On the basis of the 2005 municipal elections, Josefstadt became Vienna's second district ever (after Neubau) to have a Green district director.

==Geography==
Josefstadt is located in the center of the city of Vienna. Covering an area of 1.08 km^{2}, it is the smallest district of Vienna, where Josefstadt occupies only 0.26% of the area of Vienna. The district lies between the Vienna belt and the so-called two-line, and it is one of the most densely built districts of Vienna. Only 2% of the district area are parks.

==Topography==
The Josefstadt district lies on a plateau between two streams now channeled Wienerwald, with Josefstadt not quite where the streams can reach. The Alser Bach (now led under the Lazarettgasse) and the Ottakringer Bach (today between Lerchenfelder Street and Neustiftgasse), before the construction, had dug deep valleys with a partially strong gap in the area, resulting in significant differences in height within the district areas. The western border on Lerchenfelder belt lies at an altitude of 204.5 meters, while on the eastern edge of the district, the Friedrich-Schmidt Square reached a height of 180 meters. Also, between the north and south of the county area, there are differences in altitude. Thus, the intersection Kochgasse/Alserstraße, in the north, reached to 185 meters in height, the plateau Florianigasse-Skodagasse to 198 meters in height, and the intersection of Lerchenfelder Street with Kaiserstrasse (in the south) to 196 meters in height.

==District sections==
Josefstadt was formed from the former suburbs Altlerchenfeld, Breitenfeld, Josef city and Strozzigrund. Added to this was the proportion of the Alser southern suburb and a small part of St. Ulrich. In the northeast area of the district, between High Street and Florianigasse and Feldgasse, lies Alservorstadt (suburbs), where the northern part of the district is called Alsergrund. In parts, the Alservorstadt section includes the Municipal District, the Regional Court, the Museum for Ethnology, as well as the largest park in the district, the Schoenborn Park. In the north-west of the district, Breitenfelder Kirche (church) lies between the belts Florianigasse and Feldgasse of Breitenfeld. The north of the Josefstädter Street and the southeastern area of the territory belongs to the sub-district Josefstadt. The most important buildings are the Theater of Josefstadt and the church Piaristenkirche "Maria Treu." Around Strozzigasse, there is the small district-section Strozzigrund, with the tax office. Included is the Strozzigrund in the west and east of Altlerchenfeld, where in the Pfeilgasse, several student residences are located. In the southeast area of the district, in the southern area of Piaristengasse, a small part of St. Ulrich is located, whose largest part is located in the adjacent district Neubau.
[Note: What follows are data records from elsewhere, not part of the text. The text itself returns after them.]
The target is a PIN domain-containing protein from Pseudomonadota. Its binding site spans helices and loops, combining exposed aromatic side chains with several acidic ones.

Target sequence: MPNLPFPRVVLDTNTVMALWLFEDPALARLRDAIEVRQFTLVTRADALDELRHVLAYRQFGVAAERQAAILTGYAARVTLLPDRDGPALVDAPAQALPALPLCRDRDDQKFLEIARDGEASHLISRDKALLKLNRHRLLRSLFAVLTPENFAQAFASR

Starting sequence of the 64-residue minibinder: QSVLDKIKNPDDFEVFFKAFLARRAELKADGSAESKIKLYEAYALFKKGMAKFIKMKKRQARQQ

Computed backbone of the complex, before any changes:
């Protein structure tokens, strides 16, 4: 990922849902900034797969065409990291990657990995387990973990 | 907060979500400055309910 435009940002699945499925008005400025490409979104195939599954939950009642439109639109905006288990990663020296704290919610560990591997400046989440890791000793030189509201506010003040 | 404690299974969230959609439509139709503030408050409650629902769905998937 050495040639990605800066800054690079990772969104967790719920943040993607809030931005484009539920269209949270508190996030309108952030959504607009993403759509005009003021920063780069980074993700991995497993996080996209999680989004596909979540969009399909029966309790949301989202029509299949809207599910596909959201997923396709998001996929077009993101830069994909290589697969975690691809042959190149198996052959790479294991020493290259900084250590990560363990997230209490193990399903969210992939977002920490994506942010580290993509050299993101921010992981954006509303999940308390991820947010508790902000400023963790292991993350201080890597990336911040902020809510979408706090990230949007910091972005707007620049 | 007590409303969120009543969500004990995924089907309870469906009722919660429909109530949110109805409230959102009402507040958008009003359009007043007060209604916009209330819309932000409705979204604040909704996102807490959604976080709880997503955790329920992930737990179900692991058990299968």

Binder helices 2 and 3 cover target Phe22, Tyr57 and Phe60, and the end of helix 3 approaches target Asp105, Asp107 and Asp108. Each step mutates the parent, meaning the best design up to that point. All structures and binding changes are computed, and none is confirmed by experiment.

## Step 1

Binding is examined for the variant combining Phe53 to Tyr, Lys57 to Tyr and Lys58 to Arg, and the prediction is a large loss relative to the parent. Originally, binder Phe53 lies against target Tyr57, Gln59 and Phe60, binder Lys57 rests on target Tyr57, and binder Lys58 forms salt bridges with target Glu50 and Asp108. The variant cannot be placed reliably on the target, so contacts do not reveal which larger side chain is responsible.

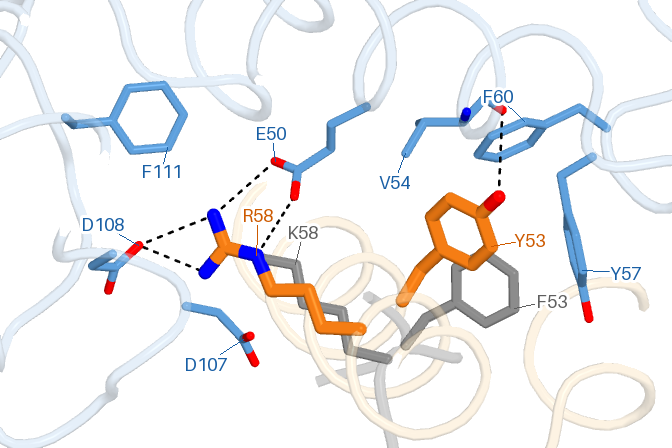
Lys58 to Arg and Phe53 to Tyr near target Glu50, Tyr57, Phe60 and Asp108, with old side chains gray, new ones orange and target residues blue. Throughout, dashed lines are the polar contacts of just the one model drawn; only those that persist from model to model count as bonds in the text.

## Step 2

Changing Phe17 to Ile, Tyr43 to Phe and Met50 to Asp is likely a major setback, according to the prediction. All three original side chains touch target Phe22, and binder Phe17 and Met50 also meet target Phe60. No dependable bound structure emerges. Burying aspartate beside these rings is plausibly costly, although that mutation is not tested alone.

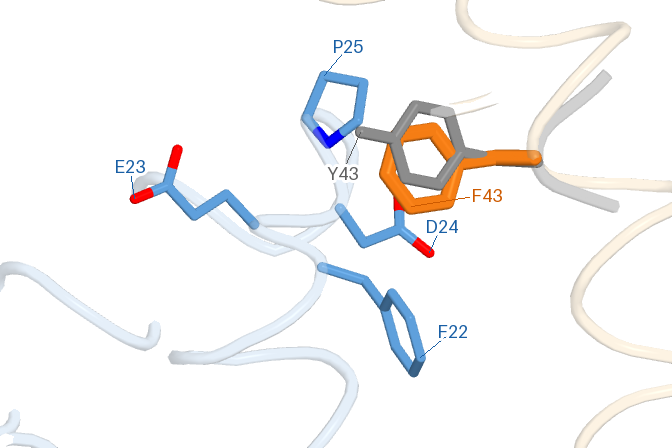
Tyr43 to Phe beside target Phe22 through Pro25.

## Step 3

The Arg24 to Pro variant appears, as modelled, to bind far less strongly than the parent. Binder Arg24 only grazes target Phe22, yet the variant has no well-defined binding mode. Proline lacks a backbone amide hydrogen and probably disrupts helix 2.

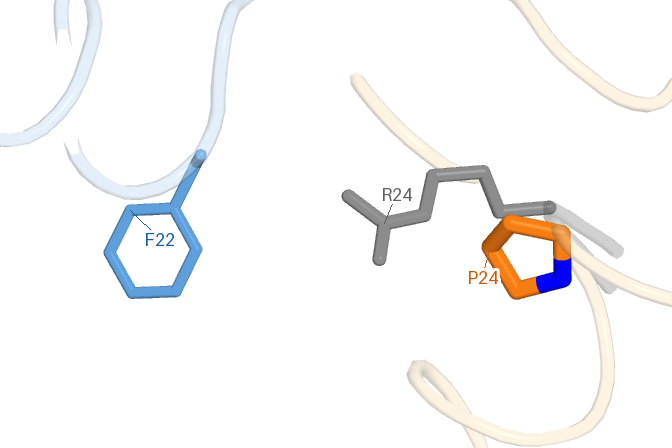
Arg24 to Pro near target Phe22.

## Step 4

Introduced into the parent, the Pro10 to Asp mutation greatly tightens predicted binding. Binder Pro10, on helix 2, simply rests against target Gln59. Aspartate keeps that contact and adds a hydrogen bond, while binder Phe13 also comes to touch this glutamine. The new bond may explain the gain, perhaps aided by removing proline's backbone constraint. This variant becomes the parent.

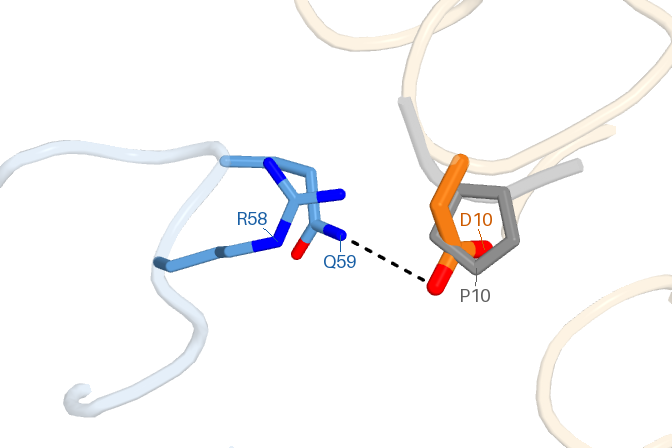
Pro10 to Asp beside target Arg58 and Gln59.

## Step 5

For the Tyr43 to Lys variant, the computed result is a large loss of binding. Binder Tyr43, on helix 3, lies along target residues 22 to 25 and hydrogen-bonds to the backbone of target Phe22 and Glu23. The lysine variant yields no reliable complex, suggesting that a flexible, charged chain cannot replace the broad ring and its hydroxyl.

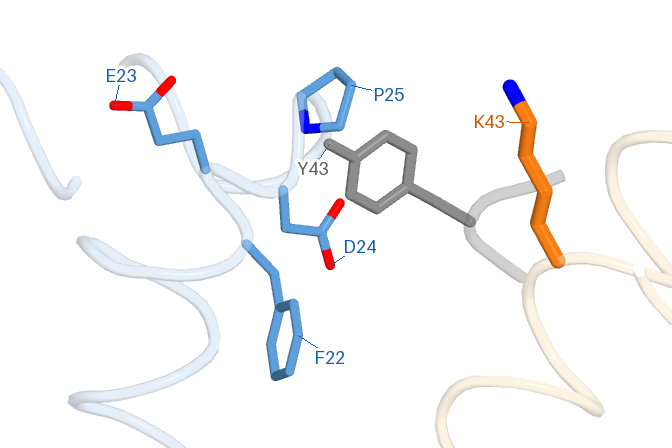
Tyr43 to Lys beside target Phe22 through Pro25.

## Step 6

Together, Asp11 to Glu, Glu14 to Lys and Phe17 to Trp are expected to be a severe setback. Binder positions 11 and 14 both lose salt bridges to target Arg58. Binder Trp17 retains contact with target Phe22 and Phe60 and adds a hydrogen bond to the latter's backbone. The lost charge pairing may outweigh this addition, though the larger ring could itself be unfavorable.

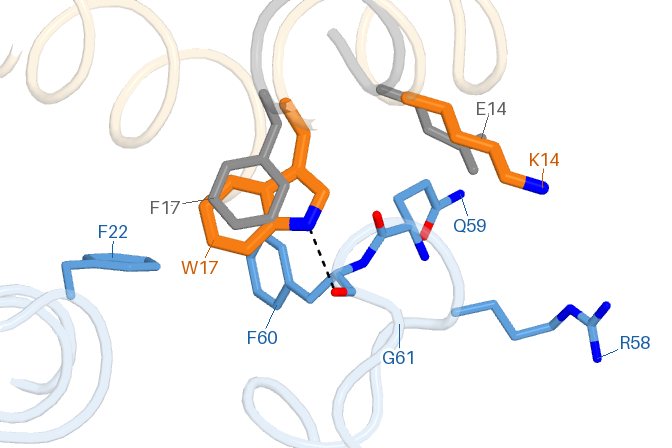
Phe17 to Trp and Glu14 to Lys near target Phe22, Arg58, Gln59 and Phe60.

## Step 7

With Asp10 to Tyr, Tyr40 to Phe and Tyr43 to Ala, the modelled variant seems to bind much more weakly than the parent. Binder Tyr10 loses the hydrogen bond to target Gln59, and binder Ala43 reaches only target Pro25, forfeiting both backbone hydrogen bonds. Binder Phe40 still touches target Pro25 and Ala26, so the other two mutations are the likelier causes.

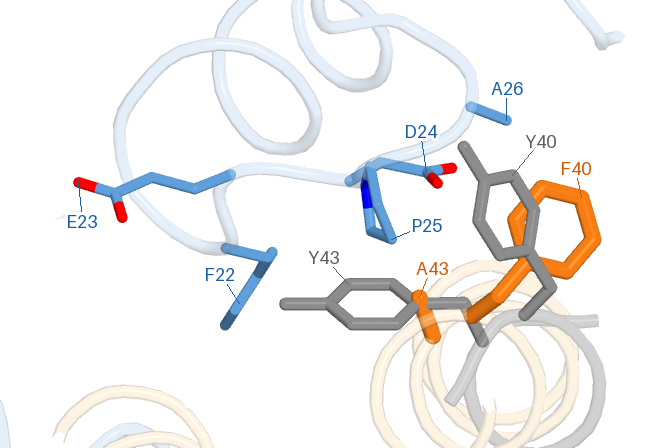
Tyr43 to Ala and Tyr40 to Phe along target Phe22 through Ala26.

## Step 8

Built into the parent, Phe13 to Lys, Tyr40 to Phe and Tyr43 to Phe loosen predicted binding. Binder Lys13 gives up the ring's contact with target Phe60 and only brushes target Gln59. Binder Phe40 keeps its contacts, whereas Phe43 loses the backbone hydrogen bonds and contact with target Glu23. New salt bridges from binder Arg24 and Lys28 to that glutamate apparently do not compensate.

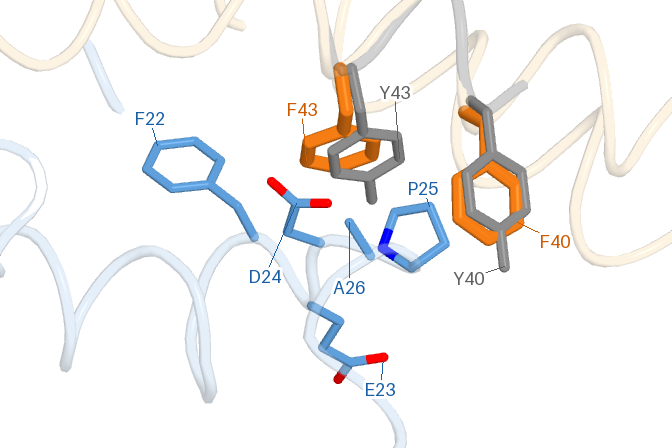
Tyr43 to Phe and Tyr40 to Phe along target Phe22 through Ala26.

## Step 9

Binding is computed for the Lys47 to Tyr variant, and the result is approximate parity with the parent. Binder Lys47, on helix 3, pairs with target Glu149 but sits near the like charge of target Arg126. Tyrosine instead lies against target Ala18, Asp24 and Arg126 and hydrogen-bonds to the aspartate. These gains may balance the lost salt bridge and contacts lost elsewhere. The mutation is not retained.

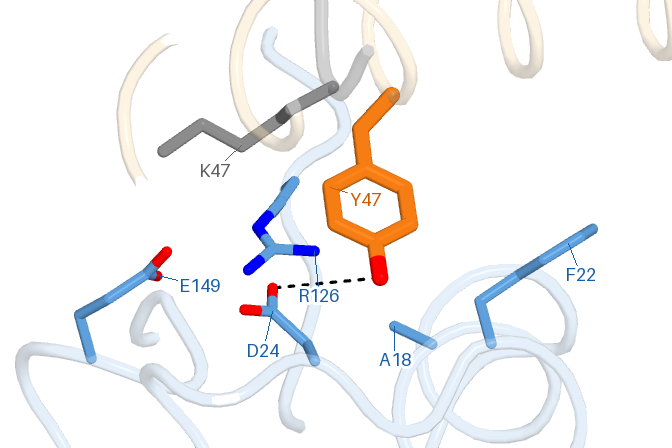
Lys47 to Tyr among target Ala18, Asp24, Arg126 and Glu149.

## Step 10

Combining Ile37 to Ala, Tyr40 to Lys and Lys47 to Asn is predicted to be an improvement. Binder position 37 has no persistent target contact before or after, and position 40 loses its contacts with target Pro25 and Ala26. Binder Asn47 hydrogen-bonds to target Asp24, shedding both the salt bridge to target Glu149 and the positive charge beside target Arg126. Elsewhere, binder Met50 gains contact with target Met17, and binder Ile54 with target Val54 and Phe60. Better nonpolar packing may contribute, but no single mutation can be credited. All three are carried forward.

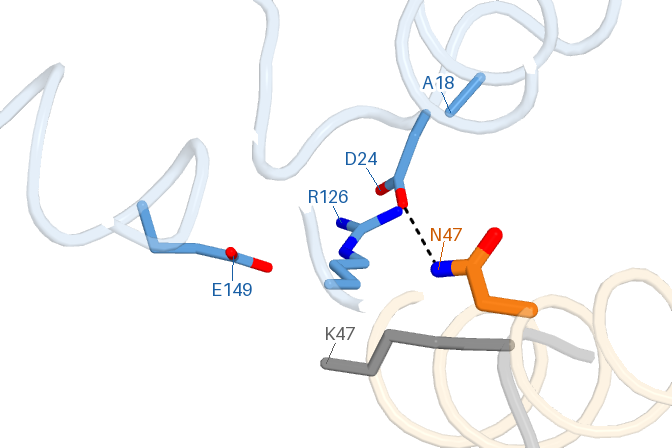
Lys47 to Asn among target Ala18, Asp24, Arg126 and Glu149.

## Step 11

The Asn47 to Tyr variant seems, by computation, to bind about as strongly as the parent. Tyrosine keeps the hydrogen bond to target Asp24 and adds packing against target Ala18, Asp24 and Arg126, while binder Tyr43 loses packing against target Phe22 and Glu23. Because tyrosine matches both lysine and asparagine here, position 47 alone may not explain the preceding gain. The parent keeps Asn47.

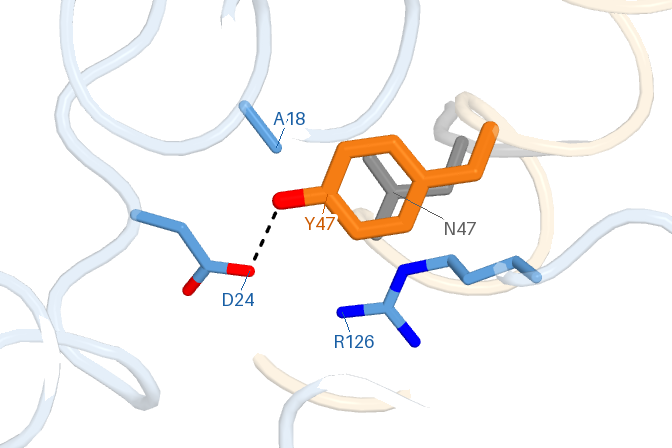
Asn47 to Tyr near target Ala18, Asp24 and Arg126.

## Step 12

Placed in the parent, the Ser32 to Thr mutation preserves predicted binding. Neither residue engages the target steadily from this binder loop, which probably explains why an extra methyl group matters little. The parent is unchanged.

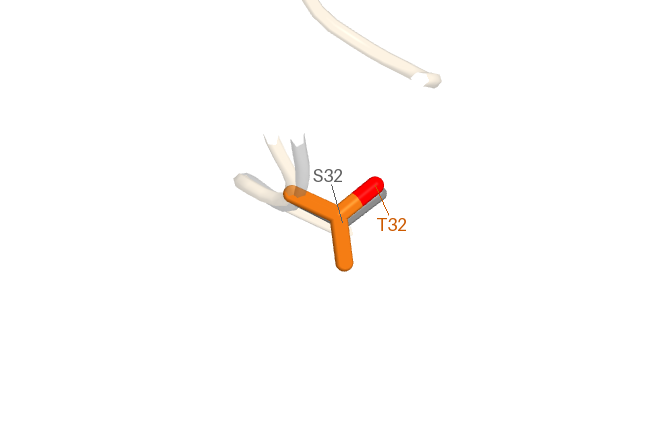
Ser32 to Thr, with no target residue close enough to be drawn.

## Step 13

A breakdown of the district area is also in the Zählbezirken of official statistics, in which the district census of each municipality are combined. The three Zählbezirke in Josefstadt are Laudongasse, Josefstädter Straße (street) and Bennoplatz.

== Politics ==

District directors since 1945
| Egon Schiska (KPÖ) | 4/1945-7/1945 |
| Gustav Lorant (ÖVP) | 7/1945-11/1945 |
| Richard Honetz (ÖVP) | 1945–1946 |
| Hans Preyer (ÖVP) | 1946–1950 |
| Alexander Riedl (ÖVP) | 1950–1954 |
| Franz Bartl (ÖVP) | 1954–1959 |
| Marie Franc (ÖVP) | 1959–1964 |
| Walter Kasparek (ÖVP) | 1964–1980 |
| Ludwig Zerzan (ÖVP) | 1990–1994 |
| Franz Neubauer (ÖVP) | 1994–1998 |
| Margit Kostal (ÖVP) | 1998–2005 |
| Heribert Rahdjian (Green, later ECHT) | 2005-2010 |
| Veronika Mickel-Göttfert (ÖVP) | 2010– |

==Notable residents==
- Johann Lukas von Hildebrandt
- Anton Wildgans
- Karl von Frisch
- Heinz Fischer
- Kurt Gödel
- Marie von Ebner-Eschenbach
- Ödön von Horvath
- Milo Dor
- H. C. Artmann
- Ignaz Semmelweis
- Johann Adam Hoyer

== In popular culture ==
The 2007 ORF comedy drama series Mitten im 8en ("In the middle of the 8th") was set in Josefstadt, with the title referencing to it being the 8th district of Vienna.